(Items listed in a dataset)
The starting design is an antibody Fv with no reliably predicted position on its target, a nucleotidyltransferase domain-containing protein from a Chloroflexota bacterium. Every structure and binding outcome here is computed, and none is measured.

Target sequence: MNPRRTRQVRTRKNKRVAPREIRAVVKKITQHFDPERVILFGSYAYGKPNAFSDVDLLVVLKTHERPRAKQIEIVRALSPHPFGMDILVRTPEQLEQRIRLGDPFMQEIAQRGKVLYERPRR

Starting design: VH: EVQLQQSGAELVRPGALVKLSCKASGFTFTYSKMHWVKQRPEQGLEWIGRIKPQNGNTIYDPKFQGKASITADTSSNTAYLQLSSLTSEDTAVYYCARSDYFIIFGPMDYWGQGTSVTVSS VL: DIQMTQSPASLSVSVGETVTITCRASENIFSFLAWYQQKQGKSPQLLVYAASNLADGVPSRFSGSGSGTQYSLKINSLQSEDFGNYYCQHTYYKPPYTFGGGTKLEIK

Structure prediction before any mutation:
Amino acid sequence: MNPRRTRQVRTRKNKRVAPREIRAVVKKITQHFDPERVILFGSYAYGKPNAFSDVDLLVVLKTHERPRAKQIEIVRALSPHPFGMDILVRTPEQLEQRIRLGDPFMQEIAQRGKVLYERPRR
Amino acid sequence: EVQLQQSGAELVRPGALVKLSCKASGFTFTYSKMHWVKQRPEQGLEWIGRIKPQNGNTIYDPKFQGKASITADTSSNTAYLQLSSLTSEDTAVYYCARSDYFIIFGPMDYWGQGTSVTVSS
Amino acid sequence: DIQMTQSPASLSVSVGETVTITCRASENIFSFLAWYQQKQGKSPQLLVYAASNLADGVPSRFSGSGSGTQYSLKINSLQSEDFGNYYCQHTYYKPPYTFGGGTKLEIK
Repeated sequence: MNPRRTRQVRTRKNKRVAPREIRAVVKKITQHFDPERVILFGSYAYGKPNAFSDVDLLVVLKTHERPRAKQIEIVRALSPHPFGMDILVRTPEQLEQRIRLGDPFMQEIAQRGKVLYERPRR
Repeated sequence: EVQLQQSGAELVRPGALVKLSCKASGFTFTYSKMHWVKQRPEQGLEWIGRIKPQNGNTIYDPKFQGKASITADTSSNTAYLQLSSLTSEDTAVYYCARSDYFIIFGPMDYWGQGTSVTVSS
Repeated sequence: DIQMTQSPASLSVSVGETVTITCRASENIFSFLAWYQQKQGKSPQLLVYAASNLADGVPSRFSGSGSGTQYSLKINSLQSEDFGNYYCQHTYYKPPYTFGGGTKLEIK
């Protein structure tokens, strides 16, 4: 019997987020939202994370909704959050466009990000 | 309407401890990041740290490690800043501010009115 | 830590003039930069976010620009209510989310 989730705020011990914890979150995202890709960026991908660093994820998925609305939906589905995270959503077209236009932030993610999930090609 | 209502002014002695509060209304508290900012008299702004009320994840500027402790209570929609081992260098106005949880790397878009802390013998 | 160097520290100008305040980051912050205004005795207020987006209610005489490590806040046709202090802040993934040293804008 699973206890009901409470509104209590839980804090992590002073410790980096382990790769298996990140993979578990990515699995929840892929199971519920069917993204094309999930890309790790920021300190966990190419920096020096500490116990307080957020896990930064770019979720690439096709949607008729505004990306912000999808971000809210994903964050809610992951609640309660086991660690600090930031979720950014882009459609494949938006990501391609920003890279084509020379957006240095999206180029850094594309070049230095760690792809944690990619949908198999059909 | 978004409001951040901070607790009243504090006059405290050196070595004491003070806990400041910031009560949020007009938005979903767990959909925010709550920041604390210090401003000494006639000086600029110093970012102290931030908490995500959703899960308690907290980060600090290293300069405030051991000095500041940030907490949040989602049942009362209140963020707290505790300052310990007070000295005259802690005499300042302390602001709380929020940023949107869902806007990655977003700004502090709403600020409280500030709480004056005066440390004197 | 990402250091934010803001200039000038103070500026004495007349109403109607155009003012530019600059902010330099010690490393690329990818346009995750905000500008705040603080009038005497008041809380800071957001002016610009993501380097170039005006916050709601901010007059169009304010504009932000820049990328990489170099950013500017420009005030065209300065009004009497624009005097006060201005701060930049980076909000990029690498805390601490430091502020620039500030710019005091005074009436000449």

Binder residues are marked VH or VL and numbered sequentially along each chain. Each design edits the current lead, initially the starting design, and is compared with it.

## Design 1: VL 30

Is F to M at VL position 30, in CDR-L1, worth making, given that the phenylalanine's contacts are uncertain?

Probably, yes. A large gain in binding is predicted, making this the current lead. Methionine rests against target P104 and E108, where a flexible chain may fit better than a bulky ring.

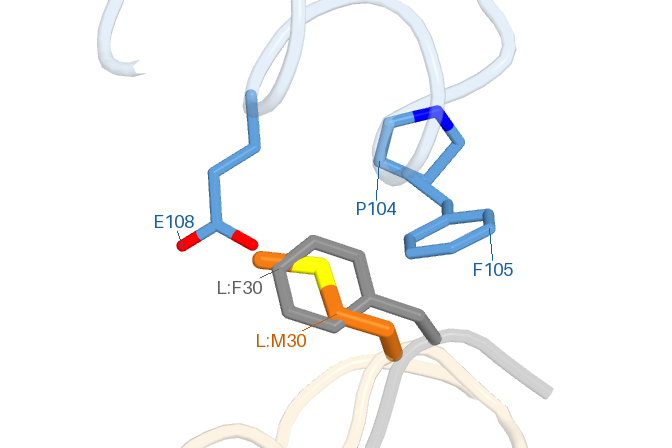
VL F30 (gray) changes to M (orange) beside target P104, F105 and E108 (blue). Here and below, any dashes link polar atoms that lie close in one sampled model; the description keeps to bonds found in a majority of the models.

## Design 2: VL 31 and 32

- _What you are asked to do_: None of the pictures belongs in the answer, but all the entries must be repeated exactly.

- _Problem solution_:
The starting design is an antibody Fv with no reliably predicted position on its target, a nucleotidyltransferase domain-containing protein from a Chloroflexota bacterium. Every structure and binding outcome here is computed, and none is measured.

Target sequence: MNPRRTRQVRTRKNKRVAPREIRAVVKKITQHFDPERVILFGSYAYGKPNAFSDVDLLVVLKTHERPRAKQIEIVRALSPHPFGMDILVRTPEQLEQRIRLGDPFMQEIAQRGKVLYERPRR

Starting design: VH: EVQLQQSGAELVRPGALVKLSCKASGFTFTYSKMHWVKQRPEQGLEWIGRIKPQNGNTIYDPKFQGKASITADTSSNTAYLQLSSLTSEDTAVYYCARSDYFIIFGPMDYWGQGTSVTVSS VL: DIQMTQSPASLSVSVGETVTITCRASENIFSFLAWYQQKQGKSPQLLVYAASNLADGVPSRFSGSGSGTQYSLKINSLQSEDFGNYYCQHTYYKPPYTFGGGTKLEIK

Structure prediction before any mutation:
Amino acid sequence: MNPRRTRQVRTRKNKRVAPREIRAVVKKITQHFDPERVILFGSYAYGKPNAFSDVDLLVVLKTHERPRAKQIEIVRALSPHPFGMDILVRTPEQLEQRIRLGDPFMQEIAQRGKVLYERPRR
Amino acid sequence: EVQLQQSGAELVRPGALVKLSCKASGFTFTYSKMHWVKQRPEQGLEWIGRIKPQNGNTIYDPKFQGKASITADTSSNTAYLQLSSLTSEDTAVYYCARSDYFIIFGPMDYWGQGTSVTVSS
Amino acid sequence: DIQMTQSPASLSVSVGETVTITCRASENIFSFLAWYQQKQGKSPQLLVYAASNLADGVPSRFSGSGSGTQYSLKINSLQSEDFGNYYCQHTYYKPPYTFGGGTKLEIK
Repeated sequence: MNPRRTRQVRTRKNKRVAPREIRAVVKKITQHFDPERVILFGSYAYGKPNAFSDVDLLVVLKTHERPRAKQIEIVRALSPHPFGMDILVRTPEQLEQRIRLGDPFMQEIAQRGKVLYERPRR
Repeated sequence: EVQLQQSGAELVRPGALVKLSCKASGFTFTYSKMHWVKQRPEQGLEWIGRIKPQNGNTIYDPKFQGKASITADTSSNTAYLQLSSLTSEDTAVYYCARSDYFIIFGPMDYWGQGTSVTVSS
Repeated sequence: DIQMTQSPASLSVSVGETVTITCRASENIFSFLAWYQQKQGKSPQLLVYAASNLADGVPSRFSGSGSGTQYSLKINSLQSEDFGNYYCQHTYYKPPYTFGGGTKLEIK
């Protein structure tokens, strides 16, 4: 019997987020939202994370909704959050466009990000 | 309407401890990041740290490690800043501010009115 | 830590003039930069976010620009209510989310 989730705020011990914890979150995202890709960026991908660093994820998925609305939906589905995270959503077209236009932030993610999930090609 | 209502002014002695509060209304508290900012008299702004009320994840500027402790209570929609081992260098106005949880790397878009802390013998 | 160097520290100008305040980051912050205004005795207020987006209610005489490590806040046709202090802040993934040293804008 699973206890009901409470509104209590839980804090992590002073410790980096382990790769298996990140993979578990990515699995929840892929199971519920069917993204094309999930890309790790920021300190966990190419920096020096500490116990307080957020896990930064770019979720690439096709949607008729505004990306912000999808971000809210994903964050809610992951609640309660086991660690600090930031979720950014882009459609494949938006990501391609920003890279084509020379957006240095999206180029850094594309070049230095760690792809944690990619949908198999059909 | 978004409001951040901070607790009243504090006059405290050196070595004491003070806990400041910031009560949020007009938005979903767990959909925010709550920041604390210090401003000494006639000086600029110093970012102290931030908490995500959703899960308690907290980060600090290293300069405030051991000095500041940030907490949040989602049942009362209140963020707290505790300052310990007070000295005259802690005499300042302390602001709380929020940023949107869902806007990655977003700004502090709403600020409280500030709480004056005066440390004197 | 990402250091934010803001200039000038103070500026004495007349109403109607155009003012530019600059902010330099010690490393690329990818346009995750905000500008705040603080009038005497008041809380800071957001002016610009993501380097170039005006916050709601901010007059169009304010504009932000820049990328990489170099950013500017420009005030065209300065009004009497624009005097006060201005701060930049980076909000990029690498805390601490430091502020620039500030710019005091005074009436000449």

Binder residues are marked VH or VL and numbered sequentially along each chain. Each design edits the current lead, initially the starting design, and is compared with it.

## Design 1: VL 30

Is F to M at VL position 30, in CDR-L1, worth making, given that the phenylalanine's contacts are uncertain?

Probably, yes. A large gain in binding is predicted, making this the current lead. Methionine rests against target P104 and E108, where a flexible chain may fit better than a bulky ring.

VL F30 (gray) changes to M (orange) beside target P104, F105 and E108 (blue). Here and below, any dashes link polar atoms that lie close in one sampled model; the description keeps to bonds found in a majority of the models.

## Design 2: VL 31 and 32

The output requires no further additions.